*** Opening Material to process ***

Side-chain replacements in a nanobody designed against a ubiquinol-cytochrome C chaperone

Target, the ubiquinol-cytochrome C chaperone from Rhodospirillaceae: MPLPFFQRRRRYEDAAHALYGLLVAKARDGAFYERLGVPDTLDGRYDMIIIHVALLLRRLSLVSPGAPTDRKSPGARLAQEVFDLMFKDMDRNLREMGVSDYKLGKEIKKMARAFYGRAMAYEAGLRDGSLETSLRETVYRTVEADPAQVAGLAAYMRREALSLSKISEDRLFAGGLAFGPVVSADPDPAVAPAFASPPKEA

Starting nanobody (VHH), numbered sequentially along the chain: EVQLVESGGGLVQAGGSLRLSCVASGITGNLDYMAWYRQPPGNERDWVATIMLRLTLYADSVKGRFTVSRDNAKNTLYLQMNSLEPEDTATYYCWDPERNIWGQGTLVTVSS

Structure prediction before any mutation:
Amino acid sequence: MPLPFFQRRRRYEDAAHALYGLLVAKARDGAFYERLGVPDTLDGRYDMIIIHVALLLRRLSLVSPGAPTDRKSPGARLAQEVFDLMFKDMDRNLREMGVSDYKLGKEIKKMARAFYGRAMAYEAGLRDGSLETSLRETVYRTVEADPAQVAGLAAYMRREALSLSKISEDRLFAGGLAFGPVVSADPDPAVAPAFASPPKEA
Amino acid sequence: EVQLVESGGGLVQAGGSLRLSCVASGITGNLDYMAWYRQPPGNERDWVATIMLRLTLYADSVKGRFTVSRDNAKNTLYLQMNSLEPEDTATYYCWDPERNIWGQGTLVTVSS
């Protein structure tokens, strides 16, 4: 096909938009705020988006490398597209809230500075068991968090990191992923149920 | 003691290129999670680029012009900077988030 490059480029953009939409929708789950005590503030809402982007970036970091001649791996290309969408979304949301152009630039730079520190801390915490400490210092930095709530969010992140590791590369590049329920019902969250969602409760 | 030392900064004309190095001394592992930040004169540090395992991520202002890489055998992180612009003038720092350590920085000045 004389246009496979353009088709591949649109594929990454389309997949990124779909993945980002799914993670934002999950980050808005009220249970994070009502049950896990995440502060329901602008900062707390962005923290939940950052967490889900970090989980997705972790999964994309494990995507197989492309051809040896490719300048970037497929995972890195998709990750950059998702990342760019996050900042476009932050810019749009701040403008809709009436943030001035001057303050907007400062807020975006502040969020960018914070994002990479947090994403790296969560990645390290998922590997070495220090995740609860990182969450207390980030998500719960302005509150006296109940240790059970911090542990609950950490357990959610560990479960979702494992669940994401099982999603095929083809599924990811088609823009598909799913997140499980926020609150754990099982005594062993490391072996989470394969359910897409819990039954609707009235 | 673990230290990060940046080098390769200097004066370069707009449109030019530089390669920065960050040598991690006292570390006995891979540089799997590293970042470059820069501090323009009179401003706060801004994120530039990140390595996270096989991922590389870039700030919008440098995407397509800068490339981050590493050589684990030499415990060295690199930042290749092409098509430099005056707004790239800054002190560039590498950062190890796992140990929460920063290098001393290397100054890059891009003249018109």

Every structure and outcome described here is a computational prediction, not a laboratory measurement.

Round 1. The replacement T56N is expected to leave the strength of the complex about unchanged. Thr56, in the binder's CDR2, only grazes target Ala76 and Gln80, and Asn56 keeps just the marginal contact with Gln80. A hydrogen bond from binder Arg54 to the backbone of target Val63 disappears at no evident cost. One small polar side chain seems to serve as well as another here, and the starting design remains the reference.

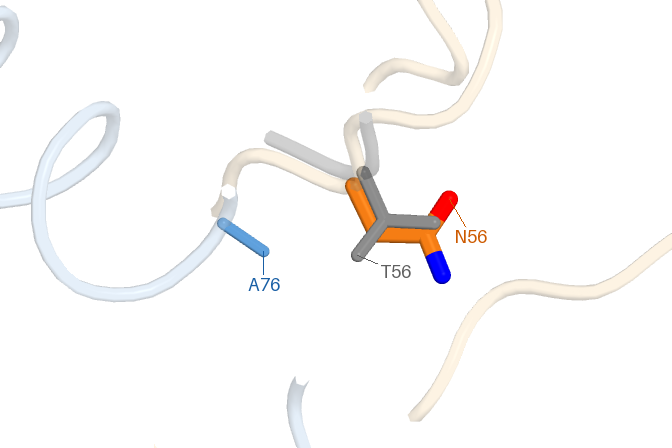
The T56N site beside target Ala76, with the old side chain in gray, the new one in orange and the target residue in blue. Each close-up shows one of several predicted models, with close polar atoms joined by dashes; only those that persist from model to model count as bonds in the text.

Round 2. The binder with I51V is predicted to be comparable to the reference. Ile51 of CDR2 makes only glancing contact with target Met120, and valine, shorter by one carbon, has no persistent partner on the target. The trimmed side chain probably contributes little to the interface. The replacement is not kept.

*** Closing Material to process ***

■ **Your objective**: The result should be a precise copy of all the entries, free of pictures.

■ **Result for this task**:
Side-chain replacements in a nanobody designed against a ubiquinol-cytochrome C chaperone

Target, the ubiquinol-cytochrome C chaperone from Rhodospirillaceae: MPLPFFQRRRRYEDAAHALYGLLVAKARDGAFYERLGVPDTLDGRYDMIIIHVALLLRRLSLVSPGAPTDRKSPGARLAQEVFDLMFKDMDRNLREMGVSDYKLGKEIKKMARAFYGRAMAYEAGLRDGSLETSLRETVYRTVEADPAQVAGLAAYMRREALSLSKISEDRLFAGGLAFGPVVSADPDPAVAPAFASPPKEA

Starting nanobody (VHH), numbered sequentially along the chain: EVQLVESGGGLVQAGGSLRLSCVASGITGNLDYMAWYRQPPGNERDWVATIMLRLTLYADSVKGRFTVSRDNAKNTLYLQMNSLEPEDTATYYCWDPERNIWGQGTLVTVSS

Structure prediction before any mutation:
Amino acid sequence: MPLPFFQRRRRYEDAAHALYGLLVAKARDGAFYERLGVPDTLDGRYDMIIIHVALLLRRLSLVSPGAPTDRKSPGARLAQEVFDLMFKDMDRNLREMGVSDYKLGKEIKKMARAFYGRAMAYEAGLRDGSLETSLRETVYRTVEADPAQVAGLAAYMRREALSLSKISEDRLFAGGLAFGPVVSADPDPAVAPAFASPPKEA
Amino acid sequence: EVQLVESGGGLVQAGGSLRLSCVASGITGNLDYMAWYRQPPGNERDWVATIMLRLTLYADSVKGRFTVSRDNAKNTLYLQMNSLEPEDTATYYCWDPERNIWGQGTLVTVSS
């Protein structure tokens, strides 16, 4: 096909938009705020988006490398597209809230500075068991968090990191992923149920 | 003691290129999670680029012009900077988030 490059480029953009939409929708789950005590503030809402982007970036970091001649791996290309969408979304949301152009630039730079520190801390915490400490210092930095709530969010992140590791590369590049329920019902969250969602409760 | 030392900064004309190095001394592992930040004169540090395992991520202002890489055998992180612009003038720092350590920085000045 004389246009496979353009088709591949649109594929990454389309997949990124779909993945980002799914993670934002999950980050808005009220249970994070009502049950896990995440502060329901602008900062707390962005923290939940950052967490889900970090989980997705972790999964994309494990995507197989492309051809040896490719300048970037497929995972890195998709990750950059998702990342760019996050900042476009932050810019749009701040403008809709009436943030001035001057303050907007400062807020975006502040969020960018914070994002990479947090994403790296969560990645390290998922590997070495220090995740609860990182969450207390980030998500719960302005509150006296109940240790059970911090542990609950950490357990959610560990479960979702494992669940994401099982999603095929083809599924990811088609823009598909799913997140499980926020609150754990099982005594062993490391072996989470394969359910897409819990039954609707009235 | 673990230290990060940046080098390769200097004066370069707009449109030019530089390669920065960050040598991690006292570390006995891979540089799997590293970042470059820069501090323009009179401003706060801004994120530039990140390595996270096989991922590389870039700030919008440098995407397509800068490339981050590493050589684990030499415990060295690199930042290749092409098509430099005056707004790239800054002190560039590498950062190890796992140990929460920063290098001393290397100054890059891009003249018109």

Every structure and outcome described here is a computational prediction, not a laboratory measurement.

Round 1. The replacement T56N is expected to leave the strength of the complex about unchanged. Thr56, in the binder's CDR2, only grazes target Ala76 and Gln80, and Asn56 keeps just the marginal contact with Gln80. A hydrogen bond from binder Arg54 to the backbone of target Val63 disappears at no evident cost. One small polar side chain seems to serve as well as another here, and the starting design remains the reference.

The T56N site beside target Ala76, with the old side chain in gray, the new one in orange and the target residue in blue. Each close-up shows one of several predicted models, with close polar atoms joined by dashes; only those that persist from model to model count as bonds in the text.

Round 2. The binder with I51V is predicted to be comparable to the reference. Ile51 of CDR2 makes only glancing contact with target Met120, and valine, shorter by one carbon, has no persistent partner on the target. The trimmed side chain probably contributes little to the interface. The replacement is not kept.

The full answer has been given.